◆ Saved data entries:
──────────
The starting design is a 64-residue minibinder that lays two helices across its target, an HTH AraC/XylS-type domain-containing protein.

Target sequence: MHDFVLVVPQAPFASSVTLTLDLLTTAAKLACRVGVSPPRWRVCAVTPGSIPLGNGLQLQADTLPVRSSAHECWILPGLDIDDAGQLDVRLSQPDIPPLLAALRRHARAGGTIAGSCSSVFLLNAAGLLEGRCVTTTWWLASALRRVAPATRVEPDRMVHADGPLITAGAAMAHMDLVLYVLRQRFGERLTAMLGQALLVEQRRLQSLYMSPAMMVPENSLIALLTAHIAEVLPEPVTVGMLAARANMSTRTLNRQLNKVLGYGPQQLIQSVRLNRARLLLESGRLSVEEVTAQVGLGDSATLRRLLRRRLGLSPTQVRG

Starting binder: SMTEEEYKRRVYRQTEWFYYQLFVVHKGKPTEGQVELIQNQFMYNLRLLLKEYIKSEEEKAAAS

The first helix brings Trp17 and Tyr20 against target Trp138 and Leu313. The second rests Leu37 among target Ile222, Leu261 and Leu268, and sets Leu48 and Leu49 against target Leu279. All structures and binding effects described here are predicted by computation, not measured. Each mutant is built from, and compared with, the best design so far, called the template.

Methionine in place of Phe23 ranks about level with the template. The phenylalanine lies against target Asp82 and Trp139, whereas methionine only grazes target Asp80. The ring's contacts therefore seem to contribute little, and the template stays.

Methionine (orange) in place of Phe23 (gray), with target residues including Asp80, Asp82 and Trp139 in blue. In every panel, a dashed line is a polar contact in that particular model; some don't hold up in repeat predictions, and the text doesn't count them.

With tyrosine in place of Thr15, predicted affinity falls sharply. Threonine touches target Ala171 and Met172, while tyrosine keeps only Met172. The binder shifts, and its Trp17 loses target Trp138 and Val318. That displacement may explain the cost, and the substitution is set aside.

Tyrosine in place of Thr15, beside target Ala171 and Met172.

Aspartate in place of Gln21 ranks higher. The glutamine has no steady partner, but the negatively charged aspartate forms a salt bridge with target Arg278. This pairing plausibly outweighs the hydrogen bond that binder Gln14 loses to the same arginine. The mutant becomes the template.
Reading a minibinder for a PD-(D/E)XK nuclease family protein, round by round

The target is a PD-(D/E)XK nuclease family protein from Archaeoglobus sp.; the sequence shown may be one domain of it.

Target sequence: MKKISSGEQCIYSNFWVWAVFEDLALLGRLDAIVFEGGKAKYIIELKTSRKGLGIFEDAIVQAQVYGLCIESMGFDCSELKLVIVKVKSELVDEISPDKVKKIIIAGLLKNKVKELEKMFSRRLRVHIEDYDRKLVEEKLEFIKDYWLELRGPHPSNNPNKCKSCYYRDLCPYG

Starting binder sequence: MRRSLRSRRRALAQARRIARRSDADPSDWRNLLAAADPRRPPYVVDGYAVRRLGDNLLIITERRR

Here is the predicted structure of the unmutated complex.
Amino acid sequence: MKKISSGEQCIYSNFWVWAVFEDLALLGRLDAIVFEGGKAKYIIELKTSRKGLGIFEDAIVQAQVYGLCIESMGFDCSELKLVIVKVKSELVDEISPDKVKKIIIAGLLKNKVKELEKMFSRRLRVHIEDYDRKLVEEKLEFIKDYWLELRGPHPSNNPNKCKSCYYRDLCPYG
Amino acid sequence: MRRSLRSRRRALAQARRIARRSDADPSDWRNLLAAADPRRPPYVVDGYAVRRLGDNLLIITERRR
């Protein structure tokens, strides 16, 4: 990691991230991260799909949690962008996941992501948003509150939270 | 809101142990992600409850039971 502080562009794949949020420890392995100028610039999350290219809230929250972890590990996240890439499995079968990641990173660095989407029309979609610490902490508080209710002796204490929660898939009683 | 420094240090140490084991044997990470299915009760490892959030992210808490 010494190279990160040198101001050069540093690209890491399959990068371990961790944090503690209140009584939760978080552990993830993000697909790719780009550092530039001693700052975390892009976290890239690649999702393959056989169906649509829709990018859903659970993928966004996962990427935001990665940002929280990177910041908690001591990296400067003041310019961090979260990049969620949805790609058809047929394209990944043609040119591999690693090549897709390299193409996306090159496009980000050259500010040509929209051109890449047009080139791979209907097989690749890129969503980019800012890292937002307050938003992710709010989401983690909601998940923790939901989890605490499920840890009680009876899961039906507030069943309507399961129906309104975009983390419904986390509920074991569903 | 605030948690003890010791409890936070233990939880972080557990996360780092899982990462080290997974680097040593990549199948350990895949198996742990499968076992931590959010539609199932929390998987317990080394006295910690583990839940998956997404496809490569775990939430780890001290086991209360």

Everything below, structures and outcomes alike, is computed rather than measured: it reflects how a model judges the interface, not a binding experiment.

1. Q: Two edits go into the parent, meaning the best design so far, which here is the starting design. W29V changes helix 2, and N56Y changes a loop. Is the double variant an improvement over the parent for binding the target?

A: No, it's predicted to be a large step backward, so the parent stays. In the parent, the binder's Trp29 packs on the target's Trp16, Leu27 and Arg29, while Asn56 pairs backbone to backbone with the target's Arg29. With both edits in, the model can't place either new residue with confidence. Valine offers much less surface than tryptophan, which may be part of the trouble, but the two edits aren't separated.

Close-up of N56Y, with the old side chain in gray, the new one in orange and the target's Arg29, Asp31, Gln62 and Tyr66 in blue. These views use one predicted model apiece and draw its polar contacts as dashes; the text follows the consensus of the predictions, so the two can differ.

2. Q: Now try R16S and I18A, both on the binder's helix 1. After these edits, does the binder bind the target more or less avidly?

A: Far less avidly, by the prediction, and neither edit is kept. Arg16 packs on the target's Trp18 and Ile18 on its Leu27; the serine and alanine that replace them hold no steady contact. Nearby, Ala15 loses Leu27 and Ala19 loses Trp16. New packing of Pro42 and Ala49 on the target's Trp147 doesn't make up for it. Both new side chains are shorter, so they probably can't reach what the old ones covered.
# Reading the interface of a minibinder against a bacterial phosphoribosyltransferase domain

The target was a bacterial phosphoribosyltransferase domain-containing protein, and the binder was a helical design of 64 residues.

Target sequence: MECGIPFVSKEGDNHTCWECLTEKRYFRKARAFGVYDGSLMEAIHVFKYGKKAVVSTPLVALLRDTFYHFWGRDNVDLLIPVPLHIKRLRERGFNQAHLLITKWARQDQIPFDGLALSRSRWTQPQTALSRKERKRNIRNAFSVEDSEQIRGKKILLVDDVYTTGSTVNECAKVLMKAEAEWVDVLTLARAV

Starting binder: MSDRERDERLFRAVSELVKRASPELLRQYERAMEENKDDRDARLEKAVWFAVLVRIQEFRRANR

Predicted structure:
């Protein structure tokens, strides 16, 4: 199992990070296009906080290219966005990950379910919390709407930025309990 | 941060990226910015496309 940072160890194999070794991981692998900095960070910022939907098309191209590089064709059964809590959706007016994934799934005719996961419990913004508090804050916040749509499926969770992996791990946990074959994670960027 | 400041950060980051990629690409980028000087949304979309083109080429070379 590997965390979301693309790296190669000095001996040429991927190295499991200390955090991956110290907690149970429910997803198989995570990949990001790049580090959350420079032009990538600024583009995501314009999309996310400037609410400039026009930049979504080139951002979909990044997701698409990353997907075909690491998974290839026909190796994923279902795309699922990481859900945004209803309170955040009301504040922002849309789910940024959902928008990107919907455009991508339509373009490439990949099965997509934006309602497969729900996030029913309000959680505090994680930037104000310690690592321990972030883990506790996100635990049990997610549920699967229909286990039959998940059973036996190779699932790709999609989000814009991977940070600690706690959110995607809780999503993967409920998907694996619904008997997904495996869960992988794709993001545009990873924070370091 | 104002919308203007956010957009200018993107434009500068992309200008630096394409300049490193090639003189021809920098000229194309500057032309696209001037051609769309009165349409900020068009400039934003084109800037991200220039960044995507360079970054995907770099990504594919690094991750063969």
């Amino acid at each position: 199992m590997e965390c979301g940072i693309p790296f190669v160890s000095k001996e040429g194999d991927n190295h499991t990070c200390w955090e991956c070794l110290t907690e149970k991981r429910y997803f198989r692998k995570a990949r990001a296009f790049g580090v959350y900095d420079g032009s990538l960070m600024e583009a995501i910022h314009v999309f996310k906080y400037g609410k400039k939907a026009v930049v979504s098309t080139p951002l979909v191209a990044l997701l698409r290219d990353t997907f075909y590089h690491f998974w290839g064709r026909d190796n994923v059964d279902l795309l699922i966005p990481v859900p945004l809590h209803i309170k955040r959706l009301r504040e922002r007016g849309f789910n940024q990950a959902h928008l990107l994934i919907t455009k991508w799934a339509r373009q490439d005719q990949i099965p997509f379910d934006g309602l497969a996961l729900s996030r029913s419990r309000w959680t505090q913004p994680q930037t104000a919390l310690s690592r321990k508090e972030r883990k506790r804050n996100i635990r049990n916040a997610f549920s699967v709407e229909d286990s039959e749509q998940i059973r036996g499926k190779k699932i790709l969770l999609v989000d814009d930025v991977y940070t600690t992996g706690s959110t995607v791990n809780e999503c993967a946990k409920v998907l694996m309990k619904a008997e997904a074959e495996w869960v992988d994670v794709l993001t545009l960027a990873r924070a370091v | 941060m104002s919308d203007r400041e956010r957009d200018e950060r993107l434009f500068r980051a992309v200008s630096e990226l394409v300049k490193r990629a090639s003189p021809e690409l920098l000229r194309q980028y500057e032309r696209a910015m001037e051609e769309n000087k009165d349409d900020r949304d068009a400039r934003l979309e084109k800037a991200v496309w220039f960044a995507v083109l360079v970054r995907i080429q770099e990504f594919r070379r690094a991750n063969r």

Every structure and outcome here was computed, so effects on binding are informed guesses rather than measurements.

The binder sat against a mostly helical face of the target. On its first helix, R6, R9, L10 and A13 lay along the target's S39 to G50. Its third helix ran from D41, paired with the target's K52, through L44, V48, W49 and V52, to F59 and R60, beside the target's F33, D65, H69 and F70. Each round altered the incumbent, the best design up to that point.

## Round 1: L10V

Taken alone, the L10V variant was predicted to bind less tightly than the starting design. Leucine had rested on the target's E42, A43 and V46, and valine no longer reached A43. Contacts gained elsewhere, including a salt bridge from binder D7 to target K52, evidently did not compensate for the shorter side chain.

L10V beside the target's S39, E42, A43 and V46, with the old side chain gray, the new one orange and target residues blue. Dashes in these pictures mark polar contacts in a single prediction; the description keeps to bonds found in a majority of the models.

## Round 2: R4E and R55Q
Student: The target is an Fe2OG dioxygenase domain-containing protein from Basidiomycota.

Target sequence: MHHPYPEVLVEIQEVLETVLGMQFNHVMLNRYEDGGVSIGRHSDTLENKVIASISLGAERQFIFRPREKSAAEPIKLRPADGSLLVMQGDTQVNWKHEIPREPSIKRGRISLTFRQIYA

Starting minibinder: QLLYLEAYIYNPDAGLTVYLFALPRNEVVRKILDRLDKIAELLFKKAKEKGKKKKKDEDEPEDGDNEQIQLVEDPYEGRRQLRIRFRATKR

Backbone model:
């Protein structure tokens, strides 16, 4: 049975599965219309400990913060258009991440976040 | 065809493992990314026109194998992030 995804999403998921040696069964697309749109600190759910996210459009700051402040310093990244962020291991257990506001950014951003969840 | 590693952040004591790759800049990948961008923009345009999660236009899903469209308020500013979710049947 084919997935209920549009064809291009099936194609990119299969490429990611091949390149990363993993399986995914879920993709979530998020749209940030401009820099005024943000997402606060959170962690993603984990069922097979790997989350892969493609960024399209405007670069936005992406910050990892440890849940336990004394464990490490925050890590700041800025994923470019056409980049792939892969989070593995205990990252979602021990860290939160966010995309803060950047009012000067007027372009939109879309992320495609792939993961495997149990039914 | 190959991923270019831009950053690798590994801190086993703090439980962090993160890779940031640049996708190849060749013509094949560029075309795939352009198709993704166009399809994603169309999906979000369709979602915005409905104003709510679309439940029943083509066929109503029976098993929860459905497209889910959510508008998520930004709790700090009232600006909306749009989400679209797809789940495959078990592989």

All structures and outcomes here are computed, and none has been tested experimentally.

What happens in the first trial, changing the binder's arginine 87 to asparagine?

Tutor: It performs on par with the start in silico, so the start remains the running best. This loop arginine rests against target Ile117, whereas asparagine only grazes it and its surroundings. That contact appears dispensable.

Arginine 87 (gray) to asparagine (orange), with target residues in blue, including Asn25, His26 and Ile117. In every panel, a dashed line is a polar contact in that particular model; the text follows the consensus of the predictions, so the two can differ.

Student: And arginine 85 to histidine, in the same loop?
──────────
◆ YOUR GOAL: From the records above, print only the lines between the one holding "With tyrosine in" and the one holding "Here is the predicted", inclusive, exactly as they stand.

◆ RESULT FOR THIS EXERCISE:
With tyrosine in place of Thr15, predicted affinity falls sharply. Threonine touches target Ala171 and Met172, while tyrosine keeps only Met172. The binder shifts, and its Trp17 loses target Trp138 and Val318. That displacement may explain the cost, and the substitution is set aside.

Tyrosine in place of Thr15, beside target Ala171 and Met172.

Aspartate in place of Gln21 ranks higher. The glutamine has no steady partner, but the negatively charged aspartate forms a salt bridge with target Arg278. This pairing plausibly outweighs the hydrogen bond that binder Gln14 loses to the same arginine. The mutant becomes the template.
Reading a minibinder for a PD-(D/E)XK nuclease family protein, round by round

The target is a PD-(D/E)XK nuclease family protein from Archaeoglobus sp.; the sequence shown may be one domain of it.

Target sequence: MKKISSGEQCIYSNFWVWAVFEDLALLGRLDAIVFEGGKAKYIIELKTSRKGLGIFEDAIVQAQVYGLCIESMGFDCSELKLVIVKVKSELVDEISPDKVKKIIIAGLLKNKVKELEKMFSRRLRVHIEDYDRKLVEEKLEFIKDYWLELRGPHPSNNPNKCKSCYYRDLCPYG

Starting binder sequence: MRRSLRSRRRALAQARRIARRSDADPSDWRNLLAAADPRRPPYVVDGYAVRRLGDNLLIITERRR

Here is the predicted structure of the unmutated complex.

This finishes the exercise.